• _What this task involves_
Please copy every line of the data in which the string "beside" appears.

• _Extracted data_

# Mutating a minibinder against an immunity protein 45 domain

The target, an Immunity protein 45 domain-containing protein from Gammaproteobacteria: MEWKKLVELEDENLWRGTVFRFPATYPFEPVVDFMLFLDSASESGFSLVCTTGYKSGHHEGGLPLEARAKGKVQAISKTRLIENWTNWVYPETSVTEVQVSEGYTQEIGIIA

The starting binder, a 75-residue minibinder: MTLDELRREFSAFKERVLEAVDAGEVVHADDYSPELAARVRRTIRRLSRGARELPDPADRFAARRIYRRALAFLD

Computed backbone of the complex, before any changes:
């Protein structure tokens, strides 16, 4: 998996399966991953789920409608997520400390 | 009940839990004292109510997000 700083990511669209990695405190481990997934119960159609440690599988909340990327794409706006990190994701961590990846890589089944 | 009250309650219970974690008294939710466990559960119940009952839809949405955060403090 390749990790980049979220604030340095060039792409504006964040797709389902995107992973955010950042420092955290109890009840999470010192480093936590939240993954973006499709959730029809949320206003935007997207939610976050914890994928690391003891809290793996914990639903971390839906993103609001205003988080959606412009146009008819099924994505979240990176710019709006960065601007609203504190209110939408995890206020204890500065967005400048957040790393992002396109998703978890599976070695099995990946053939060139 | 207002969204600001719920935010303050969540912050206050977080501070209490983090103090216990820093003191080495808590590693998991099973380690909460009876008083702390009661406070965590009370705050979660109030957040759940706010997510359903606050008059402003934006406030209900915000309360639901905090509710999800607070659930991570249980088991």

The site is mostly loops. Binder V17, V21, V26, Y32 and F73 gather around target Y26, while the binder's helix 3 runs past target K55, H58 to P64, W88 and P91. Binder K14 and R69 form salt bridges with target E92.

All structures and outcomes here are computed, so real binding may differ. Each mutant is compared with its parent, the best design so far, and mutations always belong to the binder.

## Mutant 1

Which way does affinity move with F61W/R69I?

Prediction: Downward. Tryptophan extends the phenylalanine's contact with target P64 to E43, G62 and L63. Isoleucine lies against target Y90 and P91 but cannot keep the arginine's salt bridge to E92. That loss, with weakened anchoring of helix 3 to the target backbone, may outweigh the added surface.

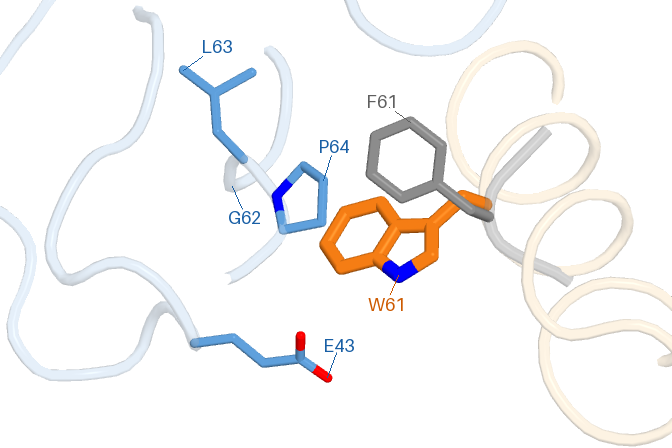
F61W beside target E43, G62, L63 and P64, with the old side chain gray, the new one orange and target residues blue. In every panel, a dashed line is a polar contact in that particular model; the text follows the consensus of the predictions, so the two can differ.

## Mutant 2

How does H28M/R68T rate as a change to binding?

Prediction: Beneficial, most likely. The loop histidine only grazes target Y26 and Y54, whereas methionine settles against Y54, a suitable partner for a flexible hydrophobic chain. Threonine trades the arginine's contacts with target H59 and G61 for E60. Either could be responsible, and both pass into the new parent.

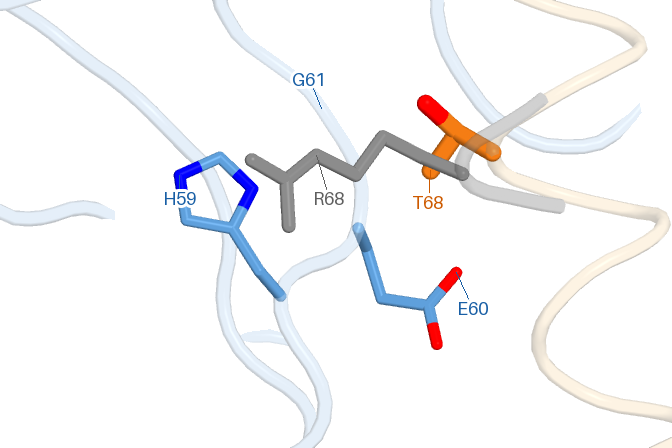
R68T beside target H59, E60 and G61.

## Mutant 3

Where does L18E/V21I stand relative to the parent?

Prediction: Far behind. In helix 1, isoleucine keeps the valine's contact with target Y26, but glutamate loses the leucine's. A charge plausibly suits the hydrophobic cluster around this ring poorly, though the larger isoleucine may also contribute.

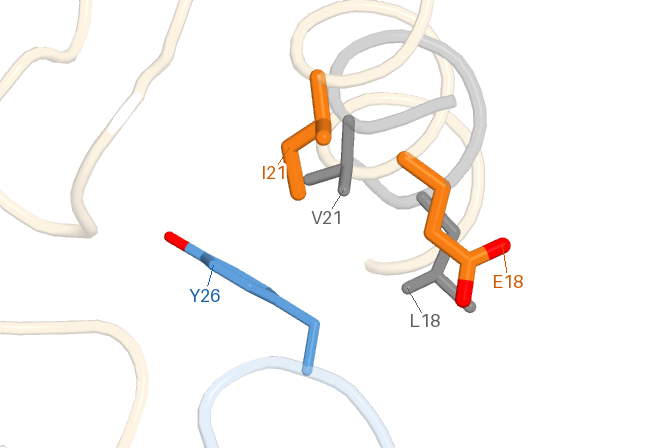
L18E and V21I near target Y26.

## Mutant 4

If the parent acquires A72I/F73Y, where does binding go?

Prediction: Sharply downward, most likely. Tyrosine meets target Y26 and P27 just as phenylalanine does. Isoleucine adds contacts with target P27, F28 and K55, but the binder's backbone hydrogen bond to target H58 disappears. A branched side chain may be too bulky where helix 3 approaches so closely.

• _Answer for this exercise_
F61W beside target E43, G62, L63 and P64, with the old side chain gray, the new one orange and target residues blue. In every panel, a dashed line is a polar contact in that particular model; the text follows the consensus of the predictions, so the two can differ.
R68T beside target H59, E60 and G61.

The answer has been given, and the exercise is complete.